Kraftwerk aren’t the only musical outfit celebrating their fifty-year anniversary. Shortly before Schütte’s book was published, The Ebony Steel Band — one of the oldest steel drum organisations in Europe — gave us the very definition of ‘a repacked version of the past’, with a steel-drum interpretation of some of Kraftwerk’s most well-known compositions in Pan Machine. Anybody who remembers Paul Anka’s syrupy swing interpretations of Soundgarden and Nirvana on 2005’s Rock Swings, or the awful slew of middle-class indie kids doing ironic guitar versions of gangsta rap, might feel hesitant, and conceptually there is certainly a shade of the gimmick in Pan Machine.
But what is important to the future is how and where the past is being repackaged. Schütte’s book reminds us that Kraftwerk didn’t just emerge from nowhere; they were born in the rubble of post-war Dusseldorf, and swallowed up everything from Bauhaus to Russian Suprematism, Italian Futurism, French cycling culture, and US Pop Art. Their German futurism was always encoded with the international and the out-of-date. The Ebony Steel Band work out of a community centre in the heart of the Notting Hill Carnival route, and use an instrument borne out of anti-colonial defiance in Trinidad and Tobago, to interpret melodies and concepts that were trying to move German identity forward after National Socialism. Kraftwerk often did this by suggesting a German identity that was part of a wider European project, with works such as Trans Europe Express and ‘Europe Endless’ hinting at the mobility offered by federalism. There has always been disjuncture between European futures and what might constitute a future for black people, who Paul Gilroy has called a ‘counter-culture to modernity’; both central to and subjugated by Western expansionism and ‘progress’.

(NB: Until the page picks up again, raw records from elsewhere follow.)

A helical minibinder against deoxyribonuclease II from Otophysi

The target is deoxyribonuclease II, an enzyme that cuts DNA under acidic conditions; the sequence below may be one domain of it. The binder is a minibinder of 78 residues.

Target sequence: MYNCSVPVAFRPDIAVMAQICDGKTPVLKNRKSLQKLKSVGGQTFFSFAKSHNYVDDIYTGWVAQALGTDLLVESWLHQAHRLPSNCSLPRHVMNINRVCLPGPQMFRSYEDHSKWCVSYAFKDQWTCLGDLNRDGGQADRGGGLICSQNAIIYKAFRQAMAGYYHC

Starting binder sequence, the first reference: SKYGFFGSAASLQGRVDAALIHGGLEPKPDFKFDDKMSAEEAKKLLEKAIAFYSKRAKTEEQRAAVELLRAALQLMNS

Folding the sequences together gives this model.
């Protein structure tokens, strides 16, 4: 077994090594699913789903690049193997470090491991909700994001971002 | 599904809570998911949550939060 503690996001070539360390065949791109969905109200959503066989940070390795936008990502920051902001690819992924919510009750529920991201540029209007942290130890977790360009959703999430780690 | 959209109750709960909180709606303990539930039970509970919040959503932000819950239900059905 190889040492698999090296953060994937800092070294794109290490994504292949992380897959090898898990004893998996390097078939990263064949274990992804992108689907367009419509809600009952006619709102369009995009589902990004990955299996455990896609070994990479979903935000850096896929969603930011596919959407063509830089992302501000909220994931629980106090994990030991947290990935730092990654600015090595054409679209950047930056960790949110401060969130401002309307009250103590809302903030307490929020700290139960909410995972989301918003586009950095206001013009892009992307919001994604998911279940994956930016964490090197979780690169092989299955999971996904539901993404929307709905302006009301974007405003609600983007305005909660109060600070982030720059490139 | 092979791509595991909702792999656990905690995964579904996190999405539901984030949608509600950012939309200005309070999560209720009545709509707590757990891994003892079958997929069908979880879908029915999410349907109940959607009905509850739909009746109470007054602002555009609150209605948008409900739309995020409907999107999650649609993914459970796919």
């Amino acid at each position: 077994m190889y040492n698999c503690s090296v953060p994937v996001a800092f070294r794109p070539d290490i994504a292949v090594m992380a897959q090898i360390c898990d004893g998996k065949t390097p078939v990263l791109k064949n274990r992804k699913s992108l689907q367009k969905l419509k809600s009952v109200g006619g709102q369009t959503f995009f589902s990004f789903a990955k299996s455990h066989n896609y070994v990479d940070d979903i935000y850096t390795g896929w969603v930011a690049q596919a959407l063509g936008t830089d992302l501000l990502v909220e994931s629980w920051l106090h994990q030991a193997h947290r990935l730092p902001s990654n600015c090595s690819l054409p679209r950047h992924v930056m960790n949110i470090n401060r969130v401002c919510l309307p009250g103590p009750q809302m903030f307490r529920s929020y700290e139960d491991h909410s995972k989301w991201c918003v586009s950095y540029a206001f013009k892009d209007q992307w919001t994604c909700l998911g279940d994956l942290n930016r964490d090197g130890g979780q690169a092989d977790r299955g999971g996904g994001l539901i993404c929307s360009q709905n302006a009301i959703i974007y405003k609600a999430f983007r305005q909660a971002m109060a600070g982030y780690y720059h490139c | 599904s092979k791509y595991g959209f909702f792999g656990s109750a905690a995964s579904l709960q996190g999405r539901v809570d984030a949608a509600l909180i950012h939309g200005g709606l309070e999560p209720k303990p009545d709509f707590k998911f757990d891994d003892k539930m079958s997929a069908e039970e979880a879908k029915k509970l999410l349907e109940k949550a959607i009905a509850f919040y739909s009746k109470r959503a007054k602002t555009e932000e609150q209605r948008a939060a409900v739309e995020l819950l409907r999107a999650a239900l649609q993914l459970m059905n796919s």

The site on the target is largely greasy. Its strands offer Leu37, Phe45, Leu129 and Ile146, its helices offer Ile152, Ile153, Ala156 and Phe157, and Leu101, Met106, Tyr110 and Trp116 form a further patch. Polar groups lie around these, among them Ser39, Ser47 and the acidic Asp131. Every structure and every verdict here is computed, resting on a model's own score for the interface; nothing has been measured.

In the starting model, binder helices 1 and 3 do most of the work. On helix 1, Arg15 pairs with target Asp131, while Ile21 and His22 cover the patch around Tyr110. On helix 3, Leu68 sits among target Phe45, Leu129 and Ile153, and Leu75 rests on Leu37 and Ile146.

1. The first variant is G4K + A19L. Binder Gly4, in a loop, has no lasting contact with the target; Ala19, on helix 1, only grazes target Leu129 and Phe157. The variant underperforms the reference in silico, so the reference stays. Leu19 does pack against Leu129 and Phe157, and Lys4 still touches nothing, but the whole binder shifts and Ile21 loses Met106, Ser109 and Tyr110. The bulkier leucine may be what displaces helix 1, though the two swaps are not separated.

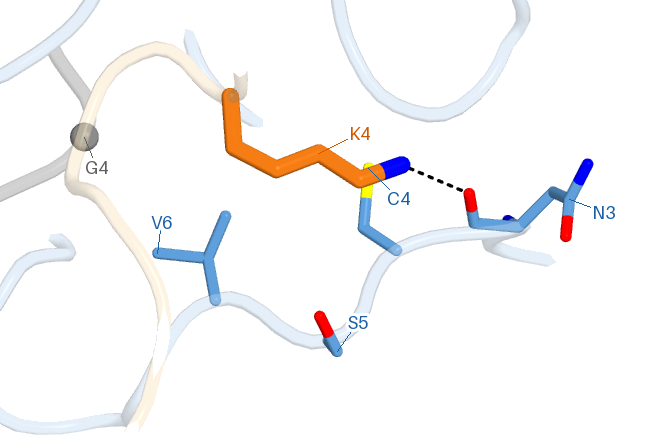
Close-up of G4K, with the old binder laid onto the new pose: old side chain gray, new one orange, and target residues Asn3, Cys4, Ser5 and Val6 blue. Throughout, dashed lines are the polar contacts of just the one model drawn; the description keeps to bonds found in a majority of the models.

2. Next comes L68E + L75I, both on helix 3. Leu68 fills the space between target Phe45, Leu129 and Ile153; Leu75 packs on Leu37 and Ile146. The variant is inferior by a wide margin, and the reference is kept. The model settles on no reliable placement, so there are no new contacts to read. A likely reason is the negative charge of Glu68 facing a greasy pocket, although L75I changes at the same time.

There is beauty in this blur. Black artists have often subtly shed light on the inherent ironies and paradoxes of ‘the future’, leading to new pathways; Chuck Berry felt so free riding along in his automobile because it was in the wake of segregated bus journeys, Afrika Bambaataa latched onto Kraftwerk’s European futurism in a decimated inner-city New York, while the Chicago House and Detroit Techno scenes fused and fashioned the band’s legacy into a music that hinted at a shadow side of the future, in a place with no future. Pan Machine also sounds like some weird reverberation of something lost, a haunted echo that displaces the embodied energy in Kraftwerk’s original recordings. Does the record invoke a bold new future? No. But during this period of isolation (and, hopefully, reflection) it does contain a trace of a past future in an unexpected location in the present, in the place where the future always has a chance: the peripheral plaza, where nobody is looking.